[Entries supplied]
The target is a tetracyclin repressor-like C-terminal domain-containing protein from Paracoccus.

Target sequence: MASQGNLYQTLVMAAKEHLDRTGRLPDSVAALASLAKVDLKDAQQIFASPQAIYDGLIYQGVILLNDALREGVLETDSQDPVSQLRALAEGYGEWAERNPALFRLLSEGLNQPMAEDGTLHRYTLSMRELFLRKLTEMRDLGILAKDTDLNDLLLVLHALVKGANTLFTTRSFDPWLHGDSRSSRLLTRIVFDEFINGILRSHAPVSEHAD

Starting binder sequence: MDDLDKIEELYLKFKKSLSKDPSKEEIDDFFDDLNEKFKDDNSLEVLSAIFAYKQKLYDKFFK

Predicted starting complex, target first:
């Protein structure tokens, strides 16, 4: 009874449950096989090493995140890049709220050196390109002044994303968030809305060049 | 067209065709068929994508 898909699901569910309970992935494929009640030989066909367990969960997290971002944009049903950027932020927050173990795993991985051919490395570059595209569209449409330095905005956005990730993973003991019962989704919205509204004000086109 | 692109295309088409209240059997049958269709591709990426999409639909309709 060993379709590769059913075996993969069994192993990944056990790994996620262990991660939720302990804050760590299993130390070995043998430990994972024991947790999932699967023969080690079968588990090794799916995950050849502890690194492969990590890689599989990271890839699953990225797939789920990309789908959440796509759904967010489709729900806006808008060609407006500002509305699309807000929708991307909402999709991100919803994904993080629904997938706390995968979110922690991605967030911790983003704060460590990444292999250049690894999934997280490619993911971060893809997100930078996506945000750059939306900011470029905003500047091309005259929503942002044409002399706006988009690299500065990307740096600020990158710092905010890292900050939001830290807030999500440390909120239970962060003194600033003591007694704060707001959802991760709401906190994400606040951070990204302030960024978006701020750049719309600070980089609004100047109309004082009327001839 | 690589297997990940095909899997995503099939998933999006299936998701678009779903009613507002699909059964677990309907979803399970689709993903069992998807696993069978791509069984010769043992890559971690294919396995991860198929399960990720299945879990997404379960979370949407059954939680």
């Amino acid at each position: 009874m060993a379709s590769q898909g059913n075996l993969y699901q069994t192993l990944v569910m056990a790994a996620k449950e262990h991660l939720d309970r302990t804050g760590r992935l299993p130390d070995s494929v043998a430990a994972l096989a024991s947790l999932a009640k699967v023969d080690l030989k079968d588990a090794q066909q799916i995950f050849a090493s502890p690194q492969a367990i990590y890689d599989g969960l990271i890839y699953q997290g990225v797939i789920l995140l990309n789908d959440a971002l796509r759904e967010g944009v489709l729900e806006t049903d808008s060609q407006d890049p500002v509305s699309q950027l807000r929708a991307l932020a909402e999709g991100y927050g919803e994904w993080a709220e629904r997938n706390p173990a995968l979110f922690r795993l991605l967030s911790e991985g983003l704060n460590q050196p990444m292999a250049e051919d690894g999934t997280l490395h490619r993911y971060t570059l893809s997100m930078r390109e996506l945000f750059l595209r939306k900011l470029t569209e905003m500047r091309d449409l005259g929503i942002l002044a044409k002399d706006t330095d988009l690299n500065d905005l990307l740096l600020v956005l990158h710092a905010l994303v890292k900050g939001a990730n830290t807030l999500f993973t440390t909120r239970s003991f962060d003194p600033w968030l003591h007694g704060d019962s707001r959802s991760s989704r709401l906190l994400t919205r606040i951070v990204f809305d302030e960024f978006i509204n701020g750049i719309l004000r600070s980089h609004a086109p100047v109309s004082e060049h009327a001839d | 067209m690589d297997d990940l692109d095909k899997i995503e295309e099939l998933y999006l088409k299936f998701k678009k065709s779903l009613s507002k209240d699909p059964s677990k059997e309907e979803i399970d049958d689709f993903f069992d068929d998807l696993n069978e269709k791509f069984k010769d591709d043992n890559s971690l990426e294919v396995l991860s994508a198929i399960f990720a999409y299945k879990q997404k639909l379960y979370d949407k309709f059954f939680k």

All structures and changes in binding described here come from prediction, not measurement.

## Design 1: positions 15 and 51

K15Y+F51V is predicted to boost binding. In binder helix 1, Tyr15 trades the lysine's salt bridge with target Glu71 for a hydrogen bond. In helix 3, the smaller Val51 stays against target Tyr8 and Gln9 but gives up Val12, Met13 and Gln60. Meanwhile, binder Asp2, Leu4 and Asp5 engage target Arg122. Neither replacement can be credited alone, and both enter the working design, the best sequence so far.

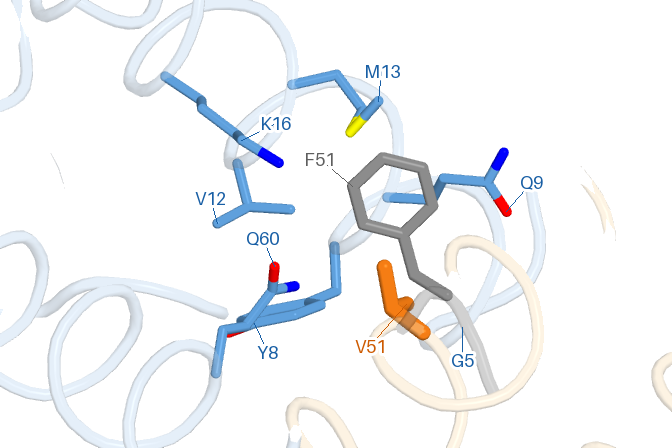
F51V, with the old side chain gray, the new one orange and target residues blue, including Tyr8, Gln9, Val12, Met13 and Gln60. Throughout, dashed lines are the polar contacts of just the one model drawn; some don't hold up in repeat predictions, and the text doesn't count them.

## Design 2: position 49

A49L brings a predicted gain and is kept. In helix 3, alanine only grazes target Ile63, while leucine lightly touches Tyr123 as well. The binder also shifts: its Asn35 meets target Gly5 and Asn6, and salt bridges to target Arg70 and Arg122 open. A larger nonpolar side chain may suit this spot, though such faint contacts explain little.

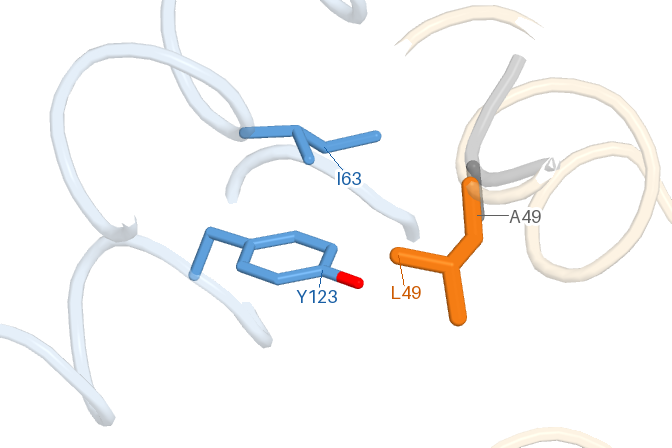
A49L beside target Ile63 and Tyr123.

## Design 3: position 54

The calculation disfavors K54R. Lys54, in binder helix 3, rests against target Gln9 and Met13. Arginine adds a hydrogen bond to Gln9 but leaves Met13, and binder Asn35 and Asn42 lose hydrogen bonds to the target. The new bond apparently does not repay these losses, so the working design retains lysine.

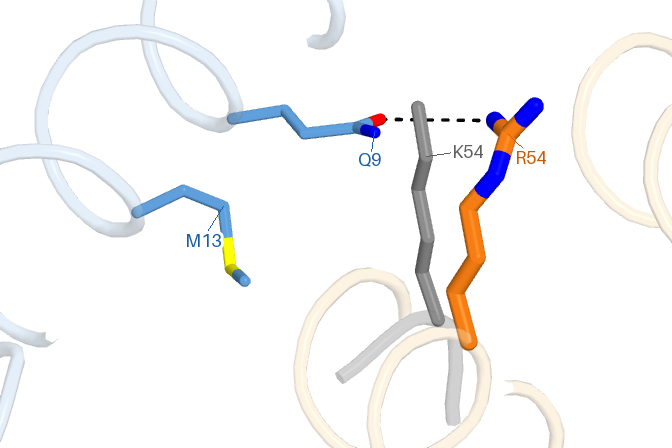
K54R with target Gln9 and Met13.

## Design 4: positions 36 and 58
[/Entries supplied]
--- Task item ---
Write out every line of the data that holds the word "working".

--- Answer space ---
K15Y+F51V is predicted to boost binding. In binder helix 1, Tyr15 trades the lysine's salt bridge with target Glu71 for a hydrogen bond. In helix 3, the smaller Val51 stays against target Tyr8 and Gln9 but gives up Val12, Met13 and Gln60. Meanwhile, binder Asp2, Leu4 and Asp5 engage target Arg122. Neither replacement can be credited alone, and both enter the working design, the best sequence so far.
The calculation disfavors K54R. Lys54, in binder helix 3, rests against target Gln9 and Met13. Arginine adds a hydrogen bond to Gln9 but leaves Met13, and binder Asn35 and Asn42 lose hydrogen bonds to the target. The new bond apparently does not repay these losses, so the working design retains lysine.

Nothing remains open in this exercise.